◆ **How to complete this task**
If a line in the entries below includes "onto", show that line.

####################

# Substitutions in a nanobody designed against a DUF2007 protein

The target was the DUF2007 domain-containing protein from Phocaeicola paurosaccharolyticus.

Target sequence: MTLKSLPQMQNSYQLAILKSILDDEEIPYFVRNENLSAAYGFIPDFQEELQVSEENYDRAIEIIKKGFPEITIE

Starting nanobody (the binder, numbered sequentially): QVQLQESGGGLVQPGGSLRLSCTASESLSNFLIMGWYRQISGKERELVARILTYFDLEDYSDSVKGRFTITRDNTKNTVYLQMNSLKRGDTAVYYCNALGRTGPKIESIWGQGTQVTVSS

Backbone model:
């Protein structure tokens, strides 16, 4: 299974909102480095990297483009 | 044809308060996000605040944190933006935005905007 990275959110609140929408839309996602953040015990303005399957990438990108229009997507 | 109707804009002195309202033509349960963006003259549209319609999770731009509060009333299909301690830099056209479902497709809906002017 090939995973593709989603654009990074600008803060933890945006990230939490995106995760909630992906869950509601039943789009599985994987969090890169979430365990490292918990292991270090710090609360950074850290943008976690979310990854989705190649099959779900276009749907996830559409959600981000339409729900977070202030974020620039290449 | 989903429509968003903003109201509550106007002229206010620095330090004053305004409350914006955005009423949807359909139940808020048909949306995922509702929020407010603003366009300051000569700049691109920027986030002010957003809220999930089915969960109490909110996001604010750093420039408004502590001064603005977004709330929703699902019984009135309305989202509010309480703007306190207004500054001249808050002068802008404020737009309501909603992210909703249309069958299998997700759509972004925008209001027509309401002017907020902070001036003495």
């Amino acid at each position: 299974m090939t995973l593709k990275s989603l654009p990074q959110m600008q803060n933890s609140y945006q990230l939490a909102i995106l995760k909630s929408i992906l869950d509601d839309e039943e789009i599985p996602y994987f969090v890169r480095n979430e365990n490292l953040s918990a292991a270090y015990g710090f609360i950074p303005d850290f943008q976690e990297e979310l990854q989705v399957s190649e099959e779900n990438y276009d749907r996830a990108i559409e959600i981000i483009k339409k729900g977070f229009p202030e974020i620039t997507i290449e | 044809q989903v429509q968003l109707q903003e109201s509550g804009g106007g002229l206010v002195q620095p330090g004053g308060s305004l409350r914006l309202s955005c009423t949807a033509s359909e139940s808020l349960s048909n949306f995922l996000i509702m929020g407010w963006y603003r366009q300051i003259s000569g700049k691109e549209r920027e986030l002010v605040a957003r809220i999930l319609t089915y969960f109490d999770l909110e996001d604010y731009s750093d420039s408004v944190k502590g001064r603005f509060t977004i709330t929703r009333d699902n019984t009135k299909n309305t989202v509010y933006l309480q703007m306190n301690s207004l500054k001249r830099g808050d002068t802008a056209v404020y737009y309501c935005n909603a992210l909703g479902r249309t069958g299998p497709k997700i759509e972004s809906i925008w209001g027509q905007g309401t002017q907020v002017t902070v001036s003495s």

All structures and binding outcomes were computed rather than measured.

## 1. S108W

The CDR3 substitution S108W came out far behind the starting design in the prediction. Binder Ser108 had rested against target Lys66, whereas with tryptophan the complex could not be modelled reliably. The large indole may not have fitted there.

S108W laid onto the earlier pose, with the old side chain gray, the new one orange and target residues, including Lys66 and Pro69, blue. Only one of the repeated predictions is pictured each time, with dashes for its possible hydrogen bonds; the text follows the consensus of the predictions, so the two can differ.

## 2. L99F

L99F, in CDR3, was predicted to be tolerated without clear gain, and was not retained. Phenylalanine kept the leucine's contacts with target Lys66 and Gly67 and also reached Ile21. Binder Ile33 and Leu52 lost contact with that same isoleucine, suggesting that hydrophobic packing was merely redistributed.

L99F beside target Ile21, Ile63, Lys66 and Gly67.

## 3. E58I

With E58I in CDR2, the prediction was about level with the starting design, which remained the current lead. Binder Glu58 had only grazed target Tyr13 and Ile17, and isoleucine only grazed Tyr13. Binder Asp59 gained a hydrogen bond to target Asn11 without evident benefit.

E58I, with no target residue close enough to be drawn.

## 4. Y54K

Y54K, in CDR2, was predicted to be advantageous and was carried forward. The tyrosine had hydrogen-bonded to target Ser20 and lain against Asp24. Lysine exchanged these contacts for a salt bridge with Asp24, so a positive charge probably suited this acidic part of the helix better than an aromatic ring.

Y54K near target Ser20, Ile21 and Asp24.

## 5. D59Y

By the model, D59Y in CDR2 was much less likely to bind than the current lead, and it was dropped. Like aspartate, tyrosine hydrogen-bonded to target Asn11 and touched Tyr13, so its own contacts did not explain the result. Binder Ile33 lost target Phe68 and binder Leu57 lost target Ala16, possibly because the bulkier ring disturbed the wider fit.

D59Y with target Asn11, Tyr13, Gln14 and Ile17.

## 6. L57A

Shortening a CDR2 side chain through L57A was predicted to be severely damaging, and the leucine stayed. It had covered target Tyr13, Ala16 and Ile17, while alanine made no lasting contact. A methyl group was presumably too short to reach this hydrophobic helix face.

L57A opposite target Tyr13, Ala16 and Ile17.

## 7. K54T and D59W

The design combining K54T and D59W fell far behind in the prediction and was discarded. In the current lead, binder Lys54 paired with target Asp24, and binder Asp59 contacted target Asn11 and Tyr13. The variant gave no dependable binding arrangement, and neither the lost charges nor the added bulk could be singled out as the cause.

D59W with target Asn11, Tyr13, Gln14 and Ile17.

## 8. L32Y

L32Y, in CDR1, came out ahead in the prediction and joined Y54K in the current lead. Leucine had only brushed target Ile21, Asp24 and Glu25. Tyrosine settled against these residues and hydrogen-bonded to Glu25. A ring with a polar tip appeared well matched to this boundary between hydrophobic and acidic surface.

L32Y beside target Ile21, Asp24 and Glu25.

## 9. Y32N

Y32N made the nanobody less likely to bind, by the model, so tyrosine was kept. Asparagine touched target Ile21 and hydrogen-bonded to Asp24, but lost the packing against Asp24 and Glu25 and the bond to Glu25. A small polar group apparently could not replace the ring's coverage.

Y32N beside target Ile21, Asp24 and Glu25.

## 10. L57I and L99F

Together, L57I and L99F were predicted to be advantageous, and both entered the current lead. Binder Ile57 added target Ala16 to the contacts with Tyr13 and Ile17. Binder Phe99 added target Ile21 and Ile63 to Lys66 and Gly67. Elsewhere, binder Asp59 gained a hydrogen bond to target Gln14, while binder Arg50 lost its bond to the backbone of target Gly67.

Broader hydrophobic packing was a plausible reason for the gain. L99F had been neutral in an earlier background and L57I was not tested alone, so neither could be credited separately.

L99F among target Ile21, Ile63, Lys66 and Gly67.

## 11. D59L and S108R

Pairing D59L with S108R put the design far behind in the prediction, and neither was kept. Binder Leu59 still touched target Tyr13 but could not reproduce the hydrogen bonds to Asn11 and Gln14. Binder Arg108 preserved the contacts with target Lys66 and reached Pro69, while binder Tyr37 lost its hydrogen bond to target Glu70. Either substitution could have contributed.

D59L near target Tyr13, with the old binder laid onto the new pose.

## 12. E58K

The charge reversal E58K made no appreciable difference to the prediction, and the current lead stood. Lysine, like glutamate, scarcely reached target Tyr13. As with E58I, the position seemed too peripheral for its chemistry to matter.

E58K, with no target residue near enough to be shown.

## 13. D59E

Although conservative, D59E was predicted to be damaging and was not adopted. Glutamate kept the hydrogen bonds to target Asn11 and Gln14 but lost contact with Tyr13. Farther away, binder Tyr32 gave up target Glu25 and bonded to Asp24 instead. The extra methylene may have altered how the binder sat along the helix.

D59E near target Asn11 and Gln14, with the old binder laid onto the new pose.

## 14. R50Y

####################

◆ **Task answer**
S108W laid onto the earlier pose, with the old side chain gray, the new one orange and target residues, including Lys66 and Pro69, blue. Only one of the repeated predictions is pictured each time, with dashes for its possible hydrogen bonds; the text follows the consensus of the predictions, so the two can differ.
D59L near target Tyr13, with the old binder laid onto the new pose.
D59E near target Asn11 and Gln14, with the old binder laid onto the new pose.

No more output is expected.